Here, then, is the question: should the JV team be held to the same standard as varsity? (For the sake of essentialization, let’s put aside the pay disparity.) For most colleges, the answer is clear: every professor, regardless of rank, must have a Masters degree or more. But this blanket rule seems myopic. Isn’t it preferable to judge each person on his own merits, rather than deploying a one-diploma-fits-all catchall? Isn’t a scalpel a better judge of ability than a sledgehammer?
Fair enough. But shouldn’t educators be well-educated? Shouldn’t they master the theories of pedagogy before they practice on live minds? Just as we require everyone from a manicurist to a lawyer to get licensed, so we should demand certain credentials of a professor.

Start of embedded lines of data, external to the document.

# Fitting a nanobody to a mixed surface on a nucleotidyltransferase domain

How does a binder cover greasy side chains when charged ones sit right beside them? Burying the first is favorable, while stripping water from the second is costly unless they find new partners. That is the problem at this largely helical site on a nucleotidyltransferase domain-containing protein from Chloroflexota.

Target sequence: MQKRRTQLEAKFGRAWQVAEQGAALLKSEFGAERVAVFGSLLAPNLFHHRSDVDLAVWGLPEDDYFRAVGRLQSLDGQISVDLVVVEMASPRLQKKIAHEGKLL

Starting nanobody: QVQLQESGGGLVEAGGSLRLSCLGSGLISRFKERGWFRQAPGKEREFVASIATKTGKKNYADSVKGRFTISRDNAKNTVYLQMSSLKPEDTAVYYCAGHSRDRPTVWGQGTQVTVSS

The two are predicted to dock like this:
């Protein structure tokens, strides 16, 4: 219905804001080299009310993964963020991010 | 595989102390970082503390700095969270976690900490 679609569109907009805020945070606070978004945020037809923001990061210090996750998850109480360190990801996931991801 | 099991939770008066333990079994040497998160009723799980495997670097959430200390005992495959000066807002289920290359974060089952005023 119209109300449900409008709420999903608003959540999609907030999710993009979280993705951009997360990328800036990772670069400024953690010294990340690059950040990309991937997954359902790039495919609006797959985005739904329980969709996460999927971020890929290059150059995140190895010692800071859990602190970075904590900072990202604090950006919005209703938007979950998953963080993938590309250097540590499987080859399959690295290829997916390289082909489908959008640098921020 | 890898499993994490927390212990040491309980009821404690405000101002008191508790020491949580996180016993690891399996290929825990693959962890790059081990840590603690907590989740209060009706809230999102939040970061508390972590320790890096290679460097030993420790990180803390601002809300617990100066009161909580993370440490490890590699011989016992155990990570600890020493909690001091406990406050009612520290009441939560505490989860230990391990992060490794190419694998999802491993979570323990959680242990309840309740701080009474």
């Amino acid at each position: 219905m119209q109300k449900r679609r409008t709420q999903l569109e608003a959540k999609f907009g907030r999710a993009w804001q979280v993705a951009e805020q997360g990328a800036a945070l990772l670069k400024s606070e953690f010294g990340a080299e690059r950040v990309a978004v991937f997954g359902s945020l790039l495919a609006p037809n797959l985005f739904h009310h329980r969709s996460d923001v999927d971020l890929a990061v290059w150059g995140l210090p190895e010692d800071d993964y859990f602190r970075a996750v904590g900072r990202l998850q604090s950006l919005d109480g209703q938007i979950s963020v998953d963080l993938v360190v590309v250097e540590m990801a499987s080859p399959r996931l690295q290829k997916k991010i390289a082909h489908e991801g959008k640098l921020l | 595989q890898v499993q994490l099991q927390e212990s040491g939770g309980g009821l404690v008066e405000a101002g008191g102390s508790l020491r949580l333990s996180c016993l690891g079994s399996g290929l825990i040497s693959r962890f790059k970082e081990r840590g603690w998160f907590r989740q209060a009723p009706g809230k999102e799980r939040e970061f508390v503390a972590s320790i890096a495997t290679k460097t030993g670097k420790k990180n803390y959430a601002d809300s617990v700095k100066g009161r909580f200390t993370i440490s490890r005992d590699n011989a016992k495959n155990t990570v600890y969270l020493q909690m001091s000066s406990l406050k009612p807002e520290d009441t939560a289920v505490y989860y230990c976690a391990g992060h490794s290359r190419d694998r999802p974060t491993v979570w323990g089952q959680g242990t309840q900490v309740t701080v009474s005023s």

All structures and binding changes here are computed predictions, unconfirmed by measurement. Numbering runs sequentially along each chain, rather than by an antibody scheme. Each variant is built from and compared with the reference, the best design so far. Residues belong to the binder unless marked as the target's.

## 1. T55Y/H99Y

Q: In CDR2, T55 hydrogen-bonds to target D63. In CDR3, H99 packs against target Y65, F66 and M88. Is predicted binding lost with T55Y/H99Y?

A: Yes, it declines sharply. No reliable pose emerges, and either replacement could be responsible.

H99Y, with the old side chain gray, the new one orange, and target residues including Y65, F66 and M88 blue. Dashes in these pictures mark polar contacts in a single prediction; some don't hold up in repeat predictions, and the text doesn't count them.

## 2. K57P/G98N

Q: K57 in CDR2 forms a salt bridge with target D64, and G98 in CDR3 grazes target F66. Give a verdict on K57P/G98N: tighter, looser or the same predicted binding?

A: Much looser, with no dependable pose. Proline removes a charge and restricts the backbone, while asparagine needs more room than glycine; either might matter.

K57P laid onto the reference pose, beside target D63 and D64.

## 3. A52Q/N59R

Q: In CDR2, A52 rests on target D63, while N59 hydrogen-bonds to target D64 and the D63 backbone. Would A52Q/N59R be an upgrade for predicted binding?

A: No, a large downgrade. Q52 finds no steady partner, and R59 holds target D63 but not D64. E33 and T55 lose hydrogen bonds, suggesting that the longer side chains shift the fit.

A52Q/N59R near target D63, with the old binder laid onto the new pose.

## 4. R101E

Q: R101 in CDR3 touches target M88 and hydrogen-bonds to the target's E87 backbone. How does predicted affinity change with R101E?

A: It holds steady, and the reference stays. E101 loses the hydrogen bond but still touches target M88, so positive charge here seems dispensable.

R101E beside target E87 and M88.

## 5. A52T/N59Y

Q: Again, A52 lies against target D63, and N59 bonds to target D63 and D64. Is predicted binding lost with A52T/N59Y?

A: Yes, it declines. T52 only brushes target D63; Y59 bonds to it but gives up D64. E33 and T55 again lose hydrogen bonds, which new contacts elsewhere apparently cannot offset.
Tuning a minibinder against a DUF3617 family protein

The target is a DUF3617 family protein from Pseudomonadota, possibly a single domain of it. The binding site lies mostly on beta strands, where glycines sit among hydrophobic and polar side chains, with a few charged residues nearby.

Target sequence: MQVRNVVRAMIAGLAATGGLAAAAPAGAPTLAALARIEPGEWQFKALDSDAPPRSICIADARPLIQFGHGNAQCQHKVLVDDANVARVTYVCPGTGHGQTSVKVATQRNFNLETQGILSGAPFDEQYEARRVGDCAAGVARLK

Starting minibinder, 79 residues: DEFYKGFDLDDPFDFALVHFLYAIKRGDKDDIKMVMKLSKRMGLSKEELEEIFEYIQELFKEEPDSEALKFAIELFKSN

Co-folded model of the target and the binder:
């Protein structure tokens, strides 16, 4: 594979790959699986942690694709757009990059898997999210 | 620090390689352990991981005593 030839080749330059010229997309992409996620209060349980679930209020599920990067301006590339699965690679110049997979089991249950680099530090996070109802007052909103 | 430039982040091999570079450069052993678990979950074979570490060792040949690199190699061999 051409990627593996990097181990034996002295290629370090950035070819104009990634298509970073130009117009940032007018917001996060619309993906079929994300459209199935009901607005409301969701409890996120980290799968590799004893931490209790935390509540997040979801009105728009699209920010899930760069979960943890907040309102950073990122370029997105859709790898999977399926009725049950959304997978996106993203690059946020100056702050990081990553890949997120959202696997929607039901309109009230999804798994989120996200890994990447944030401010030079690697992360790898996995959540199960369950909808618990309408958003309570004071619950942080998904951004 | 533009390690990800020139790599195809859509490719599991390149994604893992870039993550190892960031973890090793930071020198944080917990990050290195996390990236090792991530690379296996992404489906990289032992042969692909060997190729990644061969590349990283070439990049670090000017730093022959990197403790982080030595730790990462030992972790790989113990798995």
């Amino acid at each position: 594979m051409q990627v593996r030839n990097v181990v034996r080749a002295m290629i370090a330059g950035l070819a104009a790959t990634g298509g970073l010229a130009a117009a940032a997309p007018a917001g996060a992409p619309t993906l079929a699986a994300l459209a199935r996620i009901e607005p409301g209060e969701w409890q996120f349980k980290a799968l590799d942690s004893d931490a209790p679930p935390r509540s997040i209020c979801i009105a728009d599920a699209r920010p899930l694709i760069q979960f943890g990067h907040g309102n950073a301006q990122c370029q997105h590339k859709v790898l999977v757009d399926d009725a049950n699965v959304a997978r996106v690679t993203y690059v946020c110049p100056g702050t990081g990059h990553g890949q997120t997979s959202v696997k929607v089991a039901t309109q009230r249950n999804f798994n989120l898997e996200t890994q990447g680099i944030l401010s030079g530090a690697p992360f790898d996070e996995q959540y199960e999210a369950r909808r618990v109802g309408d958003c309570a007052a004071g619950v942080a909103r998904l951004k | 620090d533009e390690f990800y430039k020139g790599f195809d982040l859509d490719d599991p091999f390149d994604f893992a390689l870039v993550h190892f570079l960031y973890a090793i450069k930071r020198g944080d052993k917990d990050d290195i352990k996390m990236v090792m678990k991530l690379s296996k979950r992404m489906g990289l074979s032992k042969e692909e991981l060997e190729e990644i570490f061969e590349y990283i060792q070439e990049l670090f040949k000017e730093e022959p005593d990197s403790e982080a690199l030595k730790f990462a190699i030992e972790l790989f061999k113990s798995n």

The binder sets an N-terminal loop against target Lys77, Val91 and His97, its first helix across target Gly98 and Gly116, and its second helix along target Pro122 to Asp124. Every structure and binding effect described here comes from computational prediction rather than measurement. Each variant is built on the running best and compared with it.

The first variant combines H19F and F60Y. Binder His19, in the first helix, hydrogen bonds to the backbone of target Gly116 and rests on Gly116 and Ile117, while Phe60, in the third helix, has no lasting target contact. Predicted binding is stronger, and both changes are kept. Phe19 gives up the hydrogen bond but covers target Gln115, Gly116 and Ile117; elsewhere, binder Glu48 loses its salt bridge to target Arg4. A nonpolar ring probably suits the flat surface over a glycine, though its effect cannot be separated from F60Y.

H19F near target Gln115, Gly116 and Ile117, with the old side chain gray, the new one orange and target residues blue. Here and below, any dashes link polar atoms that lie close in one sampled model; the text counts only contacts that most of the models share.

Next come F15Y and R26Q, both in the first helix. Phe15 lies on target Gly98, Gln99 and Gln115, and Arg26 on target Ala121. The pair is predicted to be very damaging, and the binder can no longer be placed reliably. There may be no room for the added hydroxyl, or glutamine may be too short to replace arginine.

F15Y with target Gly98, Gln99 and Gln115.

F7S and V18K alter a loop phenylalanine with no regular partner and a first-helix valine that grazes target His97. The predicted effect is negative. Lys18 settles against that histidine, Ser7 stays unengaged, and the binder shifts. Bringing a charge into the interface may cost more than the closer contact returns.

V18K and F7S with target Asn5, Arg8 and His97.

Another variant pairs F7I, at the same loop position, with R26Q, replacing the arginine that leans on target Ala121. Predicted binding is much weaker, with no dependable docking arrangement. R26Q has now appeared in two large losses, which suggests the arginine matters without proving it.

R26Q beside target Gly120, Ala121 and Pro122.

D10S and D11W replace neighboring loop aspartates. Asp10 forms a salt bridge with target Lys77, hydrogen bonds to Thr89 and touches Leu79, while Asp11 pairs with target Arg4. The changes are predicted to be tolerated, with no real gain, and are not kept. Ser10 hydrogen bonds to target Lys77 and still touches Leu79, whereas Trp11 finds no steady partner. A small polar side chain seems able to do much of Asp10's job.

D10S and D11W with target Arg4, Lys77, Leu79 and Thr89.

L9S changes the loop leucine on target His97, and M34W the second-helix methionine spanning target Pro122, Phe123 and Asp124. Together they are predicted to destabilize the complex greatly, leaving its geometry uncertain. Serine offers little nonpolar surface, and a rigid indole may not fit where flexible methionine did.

That sounds reasonable, right? It does… until you talk with longtime instructors. They’ll tell you that teaching is more of an art than a science. Just because you earned a PhD from Princeton in 17th-century French literature doesn’t mean you know how to make Molière come alive for two hours at the front of a classroom of easily distracted students.
So where does this leave us? Ultimately, what you think boils down to which you care more about: rules, or outcomes? Put another way: is your primary goal to perpetuate the perception of excellence, or to make that perception an everyday reality?
Let’s not rule out an entire class of people based solely on their resume. As any user of Ashley Madison now well-knows, who you are on paper (or pixels) is often decidedly different from who you are in person.